3. Suggest Russian equivalents of the words and expressions below.

а) connected with food

- hard-boiled eggs

- raw tomatoes

- a crisp roll of French bread

- grilled sole/ cutlets

- to spread smth (butter, jam etc) thick over/ on smth

- lamb cutlets

- spinach boiled in water

- stewed pears

- powdered sugar

- macaroni sizzling with cheese and butter

- pate de foie gras

- peas swimming in cream

- (to have) a square meal

- croissants, chocolate éclairs, meringue

b) connected with dieting

- to weigh, weight

- to resort to drastic measures

- to give way to ungovernable appetite/ temptation/ passion etc

- to put on/ take off weight

- to go on/ keep a diet

- to exercise; to get/ take (plenty of) exercise

- to slim (down)/ to reduce

- to reduce smth (one’s consumption of food, risk of smth etc)

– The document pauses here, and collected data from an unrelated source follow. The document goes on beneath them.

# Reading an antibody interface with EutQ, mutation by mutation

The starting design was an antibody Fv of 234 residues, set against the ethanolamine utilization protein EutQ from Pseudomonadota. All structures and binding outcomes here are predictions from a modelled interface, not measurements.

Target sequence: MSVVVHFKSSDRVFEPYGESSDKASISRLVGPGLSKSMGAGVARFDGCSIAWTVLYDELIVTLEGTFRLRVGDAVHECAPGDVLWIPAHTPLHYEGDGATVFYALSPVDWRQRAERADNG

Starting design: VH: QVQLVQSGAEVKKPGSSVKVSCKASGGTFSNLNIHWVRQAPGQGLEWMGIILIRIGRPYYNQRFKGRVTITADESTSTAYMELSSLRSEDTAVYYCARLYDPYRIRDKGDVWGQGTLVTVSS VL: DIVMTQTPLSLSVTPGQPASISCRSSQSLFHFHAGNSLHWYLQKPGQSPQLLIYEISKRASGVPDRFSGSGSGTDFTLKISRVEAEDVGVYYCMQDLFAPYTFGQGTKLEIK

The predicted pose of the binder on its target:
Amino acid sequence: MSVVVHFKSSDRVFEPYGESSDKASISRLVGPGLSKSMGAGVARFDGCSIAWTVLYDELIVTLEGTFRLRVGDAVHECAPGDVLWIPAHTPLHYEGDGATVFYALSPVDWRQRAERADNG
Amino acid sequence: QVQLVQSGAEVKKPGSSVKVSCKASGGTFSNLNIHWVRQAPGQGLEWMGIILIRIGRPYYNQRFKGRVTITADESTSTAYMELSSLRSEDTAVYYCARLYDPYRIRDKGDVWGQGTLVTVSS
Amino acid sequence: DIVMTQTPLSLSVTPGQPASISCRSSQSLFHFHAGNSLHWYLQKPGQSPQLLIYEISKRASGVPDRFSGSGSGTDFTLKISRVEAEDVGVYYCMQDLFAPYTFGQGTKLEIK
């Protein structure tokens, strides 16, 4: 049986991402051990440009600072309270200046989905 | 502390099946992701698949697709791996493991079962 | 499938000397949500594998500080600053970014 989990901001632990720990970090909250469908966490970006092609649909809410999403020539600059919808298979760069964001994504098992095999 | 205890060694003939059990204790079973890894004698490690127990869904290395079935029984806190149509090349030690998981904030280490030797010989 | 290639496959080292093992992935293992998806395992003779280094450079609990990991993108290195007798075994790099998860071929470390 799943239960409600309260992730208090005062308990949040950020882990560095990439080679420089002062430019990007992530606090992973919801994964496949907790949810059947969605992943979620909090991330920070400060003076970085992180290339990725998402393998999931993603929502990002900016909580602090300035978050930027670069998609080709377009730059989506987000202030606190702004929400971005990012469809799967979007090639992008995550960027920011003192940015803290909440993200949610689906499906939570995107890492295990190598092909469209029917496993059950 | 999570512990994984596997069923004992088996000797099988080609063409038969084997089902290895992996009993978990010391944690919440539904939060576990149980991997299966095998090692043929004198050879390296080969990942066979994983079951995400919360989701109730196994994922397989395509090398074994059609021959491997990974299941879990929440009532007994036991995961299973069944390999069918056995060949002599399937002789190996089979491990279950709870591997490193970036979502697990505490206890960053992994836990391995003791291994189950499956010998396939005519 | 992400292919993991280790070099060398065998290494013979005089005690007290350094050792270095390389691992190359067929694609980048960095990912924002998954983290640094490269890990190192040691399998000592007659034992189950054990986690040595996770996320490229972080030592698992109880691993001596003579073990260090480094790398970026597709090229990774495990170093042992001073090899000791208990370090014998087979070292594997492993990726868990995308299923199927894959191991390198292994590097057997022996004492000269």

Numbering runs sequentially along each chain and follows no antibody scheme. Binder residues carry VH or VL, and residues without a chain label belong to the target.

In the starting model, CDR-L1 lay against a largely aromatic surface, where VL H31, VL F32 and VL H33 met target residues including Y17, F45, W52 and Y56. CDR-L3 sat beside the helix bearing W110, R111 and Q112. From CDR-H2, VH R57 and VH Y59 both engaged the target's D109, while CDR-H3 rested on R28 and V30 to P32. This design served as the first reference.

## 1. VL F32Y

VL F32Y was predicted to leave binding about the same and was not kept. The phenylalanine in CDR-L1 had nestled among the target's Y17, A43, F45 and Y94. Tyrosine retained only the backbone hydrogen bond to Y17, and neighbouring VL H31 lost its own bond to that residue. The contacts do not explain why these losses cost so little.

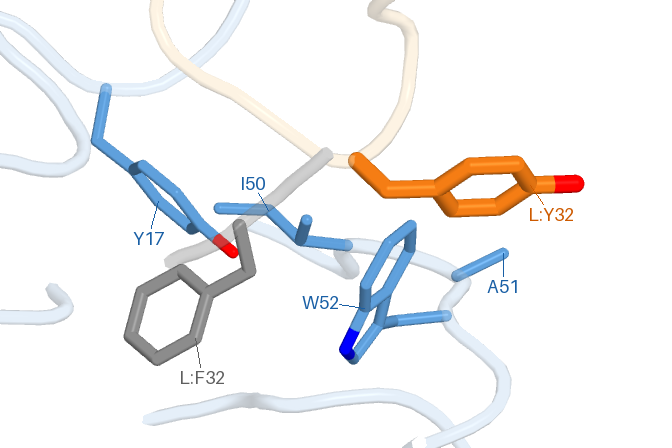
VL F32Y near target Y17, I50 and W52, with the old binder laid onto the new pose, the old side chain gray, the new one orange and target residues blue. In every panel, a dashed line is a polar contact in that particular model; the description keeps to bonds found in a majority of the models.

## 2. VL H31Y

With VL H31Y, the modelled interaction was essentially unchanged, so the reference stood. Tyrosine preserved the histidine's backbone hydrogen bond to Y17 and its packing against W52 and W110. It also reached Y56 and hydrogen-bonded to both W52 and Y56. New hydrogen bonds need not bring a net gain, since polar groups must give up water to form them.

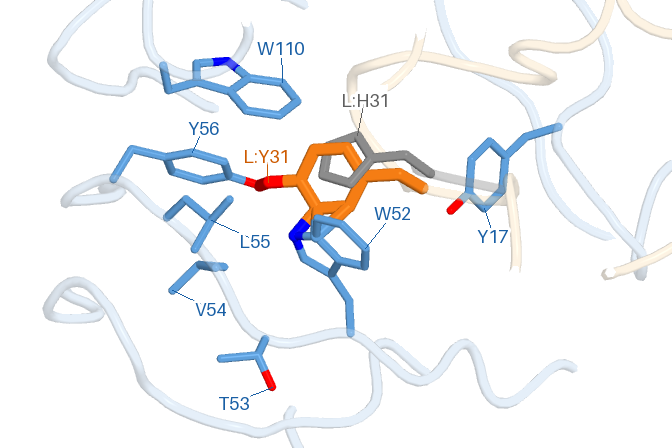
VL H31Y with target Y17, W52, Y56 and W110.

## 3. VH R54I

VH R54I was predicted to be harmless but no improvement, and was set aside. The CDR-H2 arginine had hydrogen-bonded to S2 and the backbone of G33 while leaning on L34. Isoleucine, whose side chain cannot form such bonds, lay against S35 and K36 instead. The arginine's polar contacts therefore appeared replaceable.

- to avoid fattening/ rich/ nourishing food

- to mount scales

- to do smth with unfailing regularity

- (antifat) rusk

- saccharine

c) miscellaneous

- to be resigned/ to resign oneself to smth (middle age)

- to attach (much, little, no) importance to smth

- to have a (good) mind to do smth

- to recover from a nervous breakdown/ strain

- to resist smth (a temptation, pressure, disease etc)/ doing smth

- to draw to a close

- to make (no) pretences

- to have/ be a treat; do smth for/ as a treat

- to be/ feel relieved; to give/ heave a sigh of relief

- to have a gift for smth (deception)

4. Find out English equivalents of the Russian words жирный and толстый and specify their reference. Make up a few possible collocations with each word, e.g. thick book/ cream/ fog etc.